THE RECORDS Block Start
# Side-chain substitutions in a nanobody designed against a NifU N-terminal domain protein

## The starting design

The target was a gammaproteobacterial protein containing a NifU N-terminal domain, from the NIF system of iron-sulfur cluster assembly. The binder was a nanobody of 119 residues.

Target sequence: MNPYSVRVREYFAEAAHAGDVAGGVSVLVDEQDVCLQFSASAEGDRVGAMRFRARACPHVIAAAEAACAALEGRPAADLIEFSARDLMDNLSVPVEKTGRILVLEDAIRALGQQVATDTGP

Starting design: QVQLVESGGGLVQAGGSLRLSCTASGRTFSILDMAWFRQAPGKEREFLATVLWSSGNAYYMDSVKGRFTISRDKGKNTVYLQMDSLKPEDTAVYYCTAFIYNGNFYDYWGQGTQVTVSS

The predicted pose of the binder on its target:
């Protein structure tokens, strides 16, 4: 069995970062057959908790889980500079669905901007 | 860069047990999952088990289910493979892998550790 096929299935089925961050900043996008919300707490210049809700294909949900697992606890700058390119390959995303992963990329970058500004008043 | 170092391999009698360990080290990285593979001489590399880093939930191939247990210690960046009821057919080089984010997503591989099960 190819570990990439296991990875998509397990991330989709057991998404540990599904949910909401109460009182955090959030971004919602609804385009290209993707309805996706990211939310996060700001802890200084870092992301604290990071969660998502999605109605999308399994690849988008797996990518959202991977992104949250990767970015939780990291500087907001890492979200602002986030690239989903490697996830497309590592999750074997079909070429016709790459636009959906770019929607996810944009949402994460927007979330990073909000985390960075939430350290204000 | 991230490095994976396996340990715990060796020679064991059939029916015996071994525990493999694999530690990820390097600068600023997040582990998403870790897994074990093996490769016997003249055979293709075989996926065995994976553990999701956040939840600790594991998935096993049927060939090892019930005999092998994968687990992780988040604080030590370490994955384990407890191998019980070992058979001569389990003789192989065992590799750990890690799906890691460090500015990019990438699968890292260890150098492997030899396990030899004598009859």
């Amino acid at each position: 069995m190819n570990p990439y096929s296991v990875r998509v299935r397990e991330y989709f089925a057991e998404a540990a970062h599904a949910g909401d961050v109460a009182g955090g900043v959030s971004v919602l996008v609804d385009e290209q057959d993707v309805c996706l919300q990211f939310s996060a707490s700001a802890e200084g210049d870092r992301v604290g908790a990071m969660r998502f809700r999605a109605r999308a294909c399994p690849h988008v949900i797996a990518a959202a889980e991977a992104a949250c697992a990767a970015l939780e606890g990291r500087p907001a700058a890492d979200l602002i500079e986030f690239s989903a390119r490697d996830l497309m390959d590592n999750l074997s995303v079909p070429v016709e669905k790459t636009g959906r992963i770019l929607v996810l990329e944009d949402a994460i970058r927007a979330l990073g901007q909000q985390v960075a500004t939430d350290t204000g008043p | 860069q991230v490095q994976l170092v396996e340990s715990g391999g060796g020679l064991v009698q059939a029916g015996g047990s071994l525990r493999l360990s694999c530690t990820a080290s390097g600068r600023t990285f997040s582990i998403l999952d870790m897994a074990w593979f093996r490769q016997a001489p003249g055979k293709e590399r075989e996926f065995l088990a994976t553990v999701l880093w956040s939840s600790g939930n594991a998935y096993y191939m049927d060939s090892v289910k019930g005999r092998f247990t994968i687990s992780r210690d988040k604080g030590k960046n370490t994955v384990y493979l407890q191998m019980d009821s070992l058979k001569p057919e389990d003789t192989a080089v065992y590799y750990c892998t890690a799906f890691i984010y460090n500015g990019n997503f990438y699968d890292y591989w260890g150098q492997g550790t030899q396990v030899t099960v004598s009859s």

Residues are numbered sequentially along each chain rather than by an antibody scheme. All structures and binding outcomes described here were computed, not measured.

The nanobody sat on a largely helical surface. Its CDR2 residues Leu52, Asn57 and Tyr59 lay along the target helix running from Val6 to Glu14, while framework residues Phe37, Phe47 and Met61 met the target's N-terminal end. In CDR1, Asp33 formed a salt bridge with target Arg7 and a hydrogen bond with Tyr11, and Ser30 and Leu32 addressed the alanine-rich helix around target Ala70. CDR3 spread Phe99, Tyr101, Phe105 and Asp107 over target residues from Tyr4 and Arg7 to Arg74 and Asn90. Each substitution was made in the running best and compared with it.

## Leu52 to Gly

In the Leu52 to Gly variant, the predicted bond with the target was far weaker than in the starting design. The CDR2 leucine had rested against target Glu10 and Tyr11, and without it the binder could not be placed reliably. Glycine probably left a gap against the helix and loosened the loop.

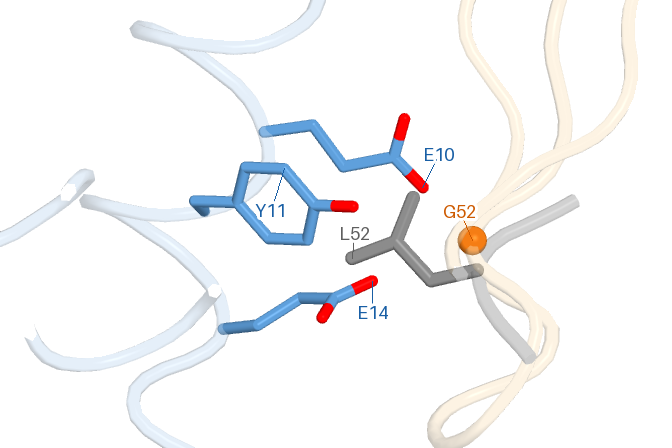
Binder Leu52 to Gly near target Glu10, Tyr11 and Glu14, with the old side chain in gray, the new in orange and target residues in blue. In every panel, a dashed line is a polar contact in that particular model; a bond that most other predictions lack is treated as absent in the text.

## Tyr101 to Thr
THE RECORDS Block End
__PROBLEM DETAILS__
Provide every line from the material that contains the word "predicted".

__FINISHED TASK__
The predicted pose of the binder on its target:
In the Leu52 to Gly variant, the predicted bond with the target was far weaker than in the starting design. The CDR2 leucine had rested against target Glu10 and Tyr11, and without it the binder could not be placed reliably. Glycine probably left a gap against the helix and loosened the loop.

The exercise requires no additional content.